Pourquoi ? Pour que le couturier qui reçoit les morceaux du poste précédent, puisse travailler plus proprement et plus sereinement. Cela n’a l’air de rien, mais vous doublez au minimum le temps passé sur une chemise.
Le repassage est aussi clé pour faire les cols et les poignets. Un col de chemise doit satisfaire deux conditions : il doit avoir une belle tenue (doit bien "tomber") et il doit tenir dans le temps au fil des lavages. Et c'est ce que cet atelier fait à la perfection.

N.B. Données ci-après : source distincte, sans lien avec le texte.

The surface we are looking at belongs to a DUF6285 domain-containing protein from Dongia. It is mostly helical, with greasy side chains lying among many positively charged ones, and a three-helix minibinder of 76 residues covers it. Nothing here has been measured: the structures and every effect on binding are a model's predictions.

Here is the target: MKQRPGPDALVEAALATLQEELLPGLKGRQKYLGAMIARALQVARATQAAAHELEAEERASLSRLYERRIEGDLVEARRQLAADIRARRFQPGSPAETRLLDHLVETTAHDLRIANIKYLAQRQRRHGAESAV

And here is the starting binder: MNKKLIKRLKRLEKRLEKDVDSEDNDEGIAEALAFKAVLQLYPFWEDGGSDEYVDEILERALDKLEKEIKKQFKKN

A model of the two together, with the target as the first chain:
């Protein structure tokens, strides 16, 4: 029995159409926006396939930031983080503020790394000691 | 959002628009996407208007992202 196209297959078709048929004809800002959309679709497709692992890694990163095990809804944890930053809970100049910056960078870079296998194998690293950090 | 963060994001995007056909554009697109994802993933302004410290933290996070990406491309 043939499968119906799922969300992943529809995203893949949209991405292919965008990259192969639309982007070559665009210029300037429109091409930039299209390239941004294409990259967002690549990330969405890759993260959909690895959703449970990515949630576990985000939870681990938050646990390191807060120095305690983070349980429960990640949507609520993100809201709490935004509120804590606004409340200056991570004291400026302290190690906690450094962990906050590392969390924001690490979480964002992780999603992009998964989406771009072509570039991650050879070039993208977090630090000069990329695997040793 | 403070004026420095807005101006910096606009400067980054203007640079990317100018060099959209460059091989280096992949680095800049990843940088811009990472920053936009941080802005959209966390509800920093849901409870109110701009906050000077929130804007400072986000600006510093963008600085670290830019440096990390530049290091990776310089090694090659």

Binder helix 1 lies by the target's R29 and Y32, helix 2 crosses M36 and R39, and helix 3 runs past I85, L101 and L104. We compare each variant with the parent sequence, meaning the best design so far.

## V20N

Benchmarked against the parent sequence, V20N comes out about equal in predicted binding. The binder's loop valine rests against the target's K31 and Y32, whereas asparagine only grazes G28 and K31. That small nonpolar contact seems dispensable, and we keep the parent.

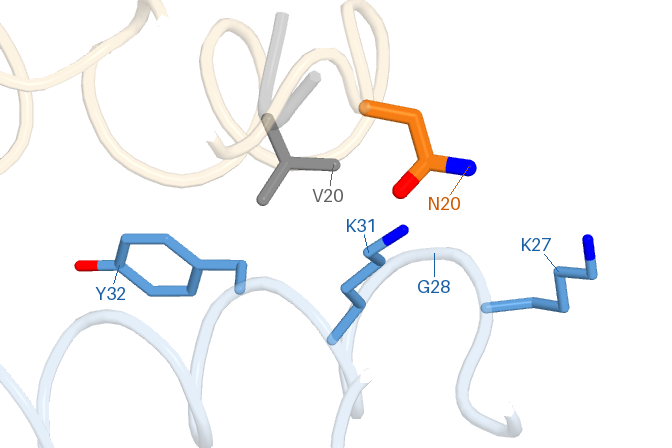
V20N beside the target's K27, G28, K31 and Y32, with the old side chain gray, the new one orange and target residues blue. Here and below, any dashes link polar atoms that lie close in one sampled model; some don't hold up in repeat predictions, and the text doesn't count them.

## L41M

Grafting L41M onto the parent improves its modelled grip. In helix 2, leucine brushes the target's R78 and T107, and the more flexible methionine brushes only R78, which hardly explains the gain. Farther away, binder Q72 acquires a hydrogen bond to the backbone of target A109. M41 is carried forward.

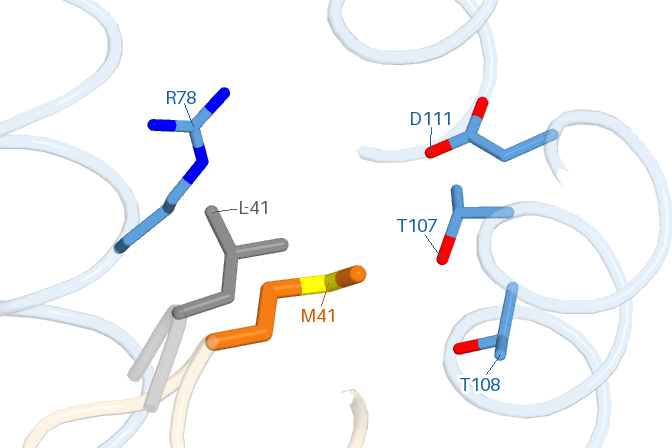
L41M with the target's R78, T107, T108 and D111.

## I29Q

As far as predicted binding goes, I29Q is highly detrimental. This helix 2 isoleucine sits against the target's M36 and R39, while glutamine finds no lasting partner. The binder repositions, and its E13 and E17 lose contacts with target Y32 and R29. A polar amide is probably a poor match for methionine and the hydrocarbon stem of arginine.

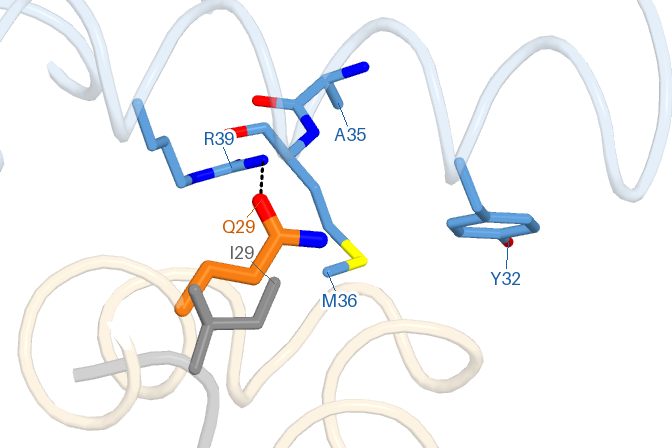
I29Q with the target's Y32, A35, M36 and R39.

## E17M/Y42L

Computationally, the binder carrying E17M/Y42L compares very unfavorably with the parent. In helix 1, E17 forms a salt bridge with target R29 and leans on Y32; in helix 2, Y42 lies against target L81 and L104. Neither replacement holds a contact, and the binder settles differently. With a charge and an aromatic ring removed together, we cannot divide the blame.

De mon point de vue, la coupe de la chemise et les cols/poignets sont bien bien plus importants que tout un jeu attrayant de finitions, car ce sont les bases d'une chemise bien faite. Vous pouvez rajouter toutes les finitions que vous voulez mais si votre coupe et vos cols/poignets ne sont pas bien faits, alors vous avez loupé le plus important. Car à la fin de la journée, qu'importe si la chemise a 5, 8, 12 passages main, pour que vous ayez envie de la mettre encore et encore il faut qu'elle soit bien coupée et qu'elle ne se déforme pas lavage après lavage.
Si vous m'en prenez une, prenez acte de l'attention mise par l'atelier dedans. Analysez le travail de coupe, le chef d’atelier de l’atelier indien fait des patrons de chemises depuis plus de 46 ans, c’est toute son expérience que vous retrouvez dans la coupe. Regardez aussi comment le col tombe, comment les pattes du col se déposent sur le haut de votre poitrine, comment il courbe...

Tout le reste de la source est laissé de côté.